The reason the incidents have been characterized in the past as sonic or acoustic attacks is because they coincided with high-pitched sounds. Cuban diplomats in particular experienced a variety of symptoms, including sharp ear pain, headaches, ringing in one ear, vertigo, disorientation, attention issues and signs consistent with mild traumatic brain injury or concussion.
Secretary of State Mike Pompeo said earlier this year he was establishing a Health Incidents Response Task Force, led by Deputy Secretary of State John Sullivan and including representatives from the departments of Justice as well as Health and Human Services.
The task force will serve as the "coordinating body for department and interagency activities, including identification and treatment of affected personnel and family members, investigation and risk mitigation, messaging, and diplomatic outreach," Pompeo said in a statement.
The sophistication of the attack has led US officials to suspect a third country is involved, perhaps as retribution against the US or Canada -- whose diplomats have also been targeted -- or to drive a wedge between those countries and Cuba.

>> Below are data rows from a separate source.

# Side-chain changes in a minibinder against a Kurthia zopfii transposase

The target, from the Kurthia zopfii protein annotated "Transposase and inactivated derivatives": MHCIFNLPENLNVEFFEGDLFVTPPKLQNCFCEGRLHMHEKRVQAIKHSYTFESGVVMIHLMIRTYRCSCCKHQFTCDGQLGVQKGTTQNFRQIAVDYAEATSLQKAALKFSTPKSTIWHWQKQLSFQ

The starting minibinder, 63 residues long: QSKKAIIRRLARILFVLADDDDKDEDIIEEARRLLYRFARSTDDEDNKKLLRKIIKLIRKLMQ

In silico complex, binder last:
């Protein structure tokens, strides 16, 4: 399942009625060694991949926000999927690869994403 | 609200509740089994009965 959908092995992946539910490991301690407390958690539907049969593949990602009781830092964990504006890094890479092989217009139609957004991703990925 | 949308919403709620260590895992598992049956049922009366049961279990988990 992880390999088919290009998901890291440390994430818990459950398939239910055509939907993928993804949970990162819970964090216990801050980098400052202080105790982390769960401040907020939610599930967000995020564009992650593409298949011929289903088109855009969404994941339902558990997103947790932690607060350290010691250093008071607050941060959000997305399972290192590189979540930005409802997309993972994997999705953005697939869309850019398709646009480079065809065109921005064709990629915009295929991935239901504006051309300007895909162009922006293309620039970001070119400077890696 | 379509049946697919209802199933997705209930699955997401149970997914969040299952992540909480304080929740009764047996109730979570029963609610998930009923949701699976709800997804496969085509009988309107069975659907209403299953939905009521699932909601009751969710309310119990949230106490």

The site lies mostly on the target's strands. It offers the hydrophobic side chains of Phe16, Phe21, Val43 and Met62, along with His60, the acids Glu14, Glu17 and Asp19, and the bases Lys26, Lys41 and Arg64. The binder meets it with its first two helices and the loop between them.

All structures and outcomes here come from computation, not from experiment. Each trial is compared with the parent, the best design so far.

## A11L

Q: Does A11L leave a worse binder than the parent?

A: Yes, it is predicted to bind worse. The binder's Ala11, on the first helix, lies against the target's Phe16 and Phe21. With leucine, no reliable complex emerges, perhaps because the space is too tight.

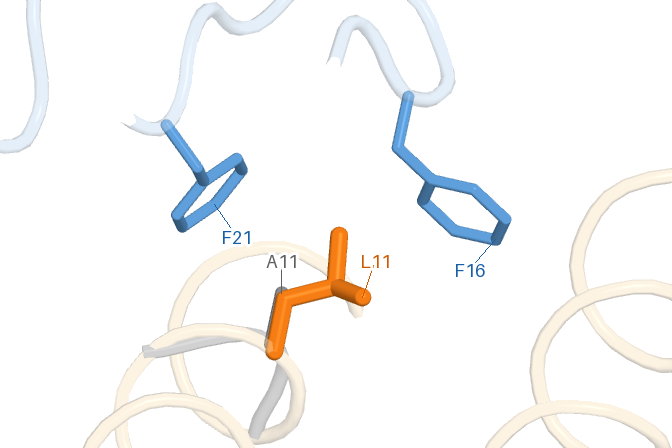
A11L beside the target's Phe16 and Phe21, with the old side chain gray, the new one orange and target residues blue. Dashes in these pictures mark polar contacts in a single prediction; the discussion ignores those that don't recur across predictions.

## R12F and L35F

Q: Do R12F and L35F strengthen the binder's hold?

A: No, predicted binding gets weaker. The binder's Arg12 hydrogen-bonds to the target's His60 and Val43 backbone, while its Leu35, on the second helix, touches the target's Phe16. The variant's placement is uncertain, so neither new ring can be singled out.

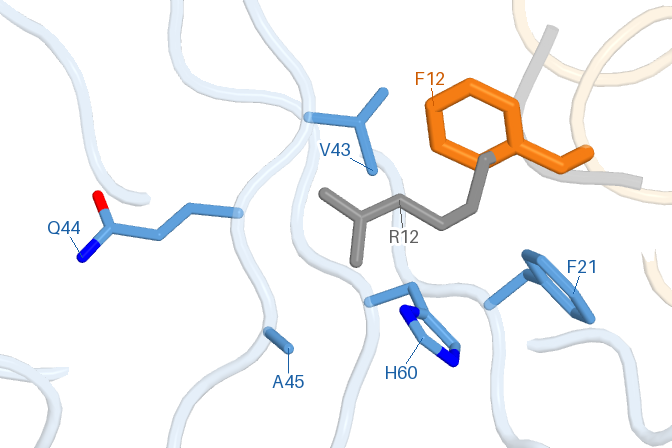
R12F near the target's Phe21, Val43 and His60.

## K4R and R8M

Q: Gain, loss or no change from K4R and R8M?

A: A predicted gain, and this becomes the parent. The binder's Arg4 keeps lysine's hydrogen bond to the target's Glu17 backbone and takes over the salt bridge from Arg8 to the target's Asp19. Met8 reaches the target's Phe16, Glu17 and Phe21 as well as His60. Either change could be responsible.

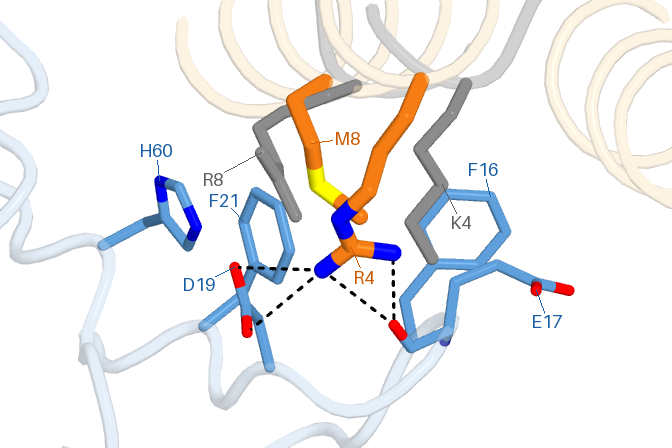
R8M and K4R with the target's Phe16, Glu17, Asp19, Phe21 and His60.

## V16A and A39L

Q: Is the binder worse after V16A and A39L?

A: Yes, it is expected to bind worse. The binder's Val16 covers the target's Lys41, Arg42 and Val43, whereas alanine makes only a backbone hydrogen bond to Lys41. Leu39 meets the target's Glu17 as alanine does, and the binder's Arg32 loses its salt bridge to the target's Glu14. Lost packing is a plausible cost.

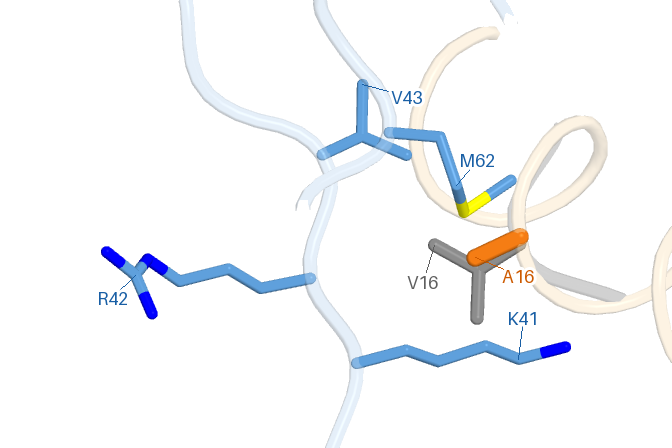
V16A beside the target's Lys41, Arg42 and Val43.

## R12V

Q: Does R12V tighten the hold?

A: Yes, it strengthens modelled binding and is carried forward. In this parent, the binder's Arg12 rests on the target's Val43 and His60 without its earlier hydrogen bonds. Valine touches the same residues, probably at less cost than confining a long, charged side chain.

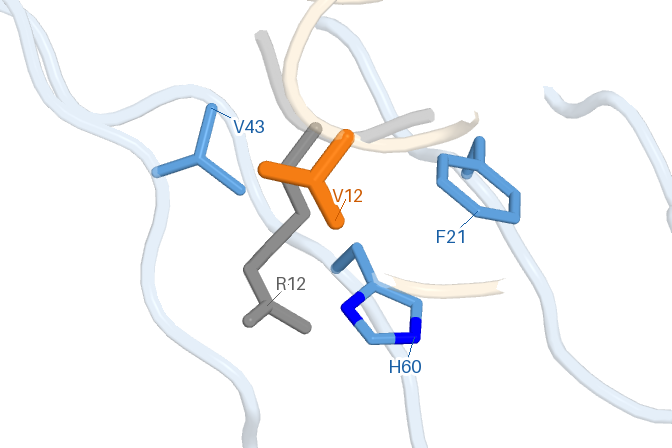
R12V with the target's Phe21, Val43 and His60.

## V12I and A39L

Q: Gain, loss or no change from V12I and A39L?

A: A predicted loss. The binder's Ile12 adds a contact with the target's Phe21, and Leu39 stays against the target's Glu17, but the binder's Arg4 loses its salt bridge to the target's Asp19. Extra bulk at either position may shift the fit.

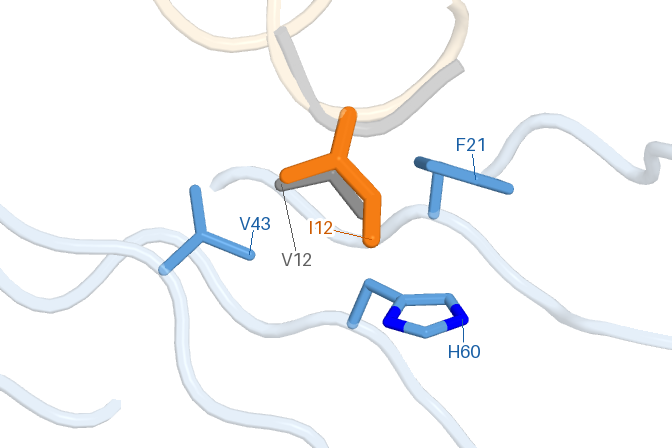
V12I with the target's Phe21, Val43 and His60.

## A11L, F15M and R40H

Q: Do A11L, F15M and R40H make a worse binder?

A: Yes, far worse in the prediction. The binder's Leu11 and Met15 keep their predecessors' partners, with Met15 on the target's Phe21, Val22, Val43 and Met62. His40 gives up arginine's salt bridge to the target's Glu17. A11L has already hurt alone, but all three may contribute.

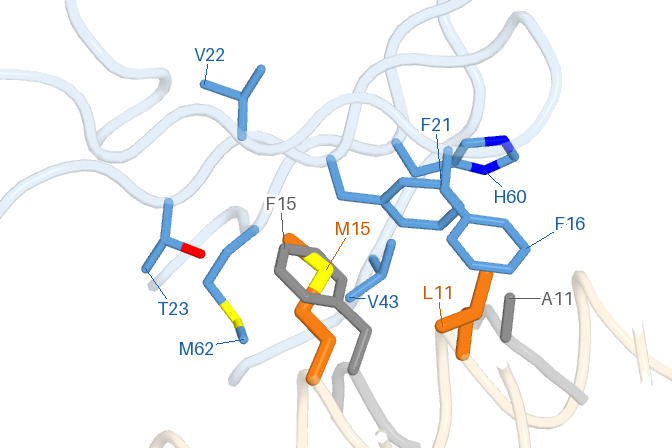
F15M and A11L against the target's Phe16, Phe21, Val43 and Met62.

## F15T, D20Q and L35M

In August 2017, officials included Russia among a list of countries that have an adversarial relationship with the United States and that American investigators suspected might be involved. Russia is one of the few countries that have used microwave technology before, and a theory among investigators is that some rogue Cuban intelligence officials worked with Russia because they were not happy with the détente between US and Cuba, the senior administration official said.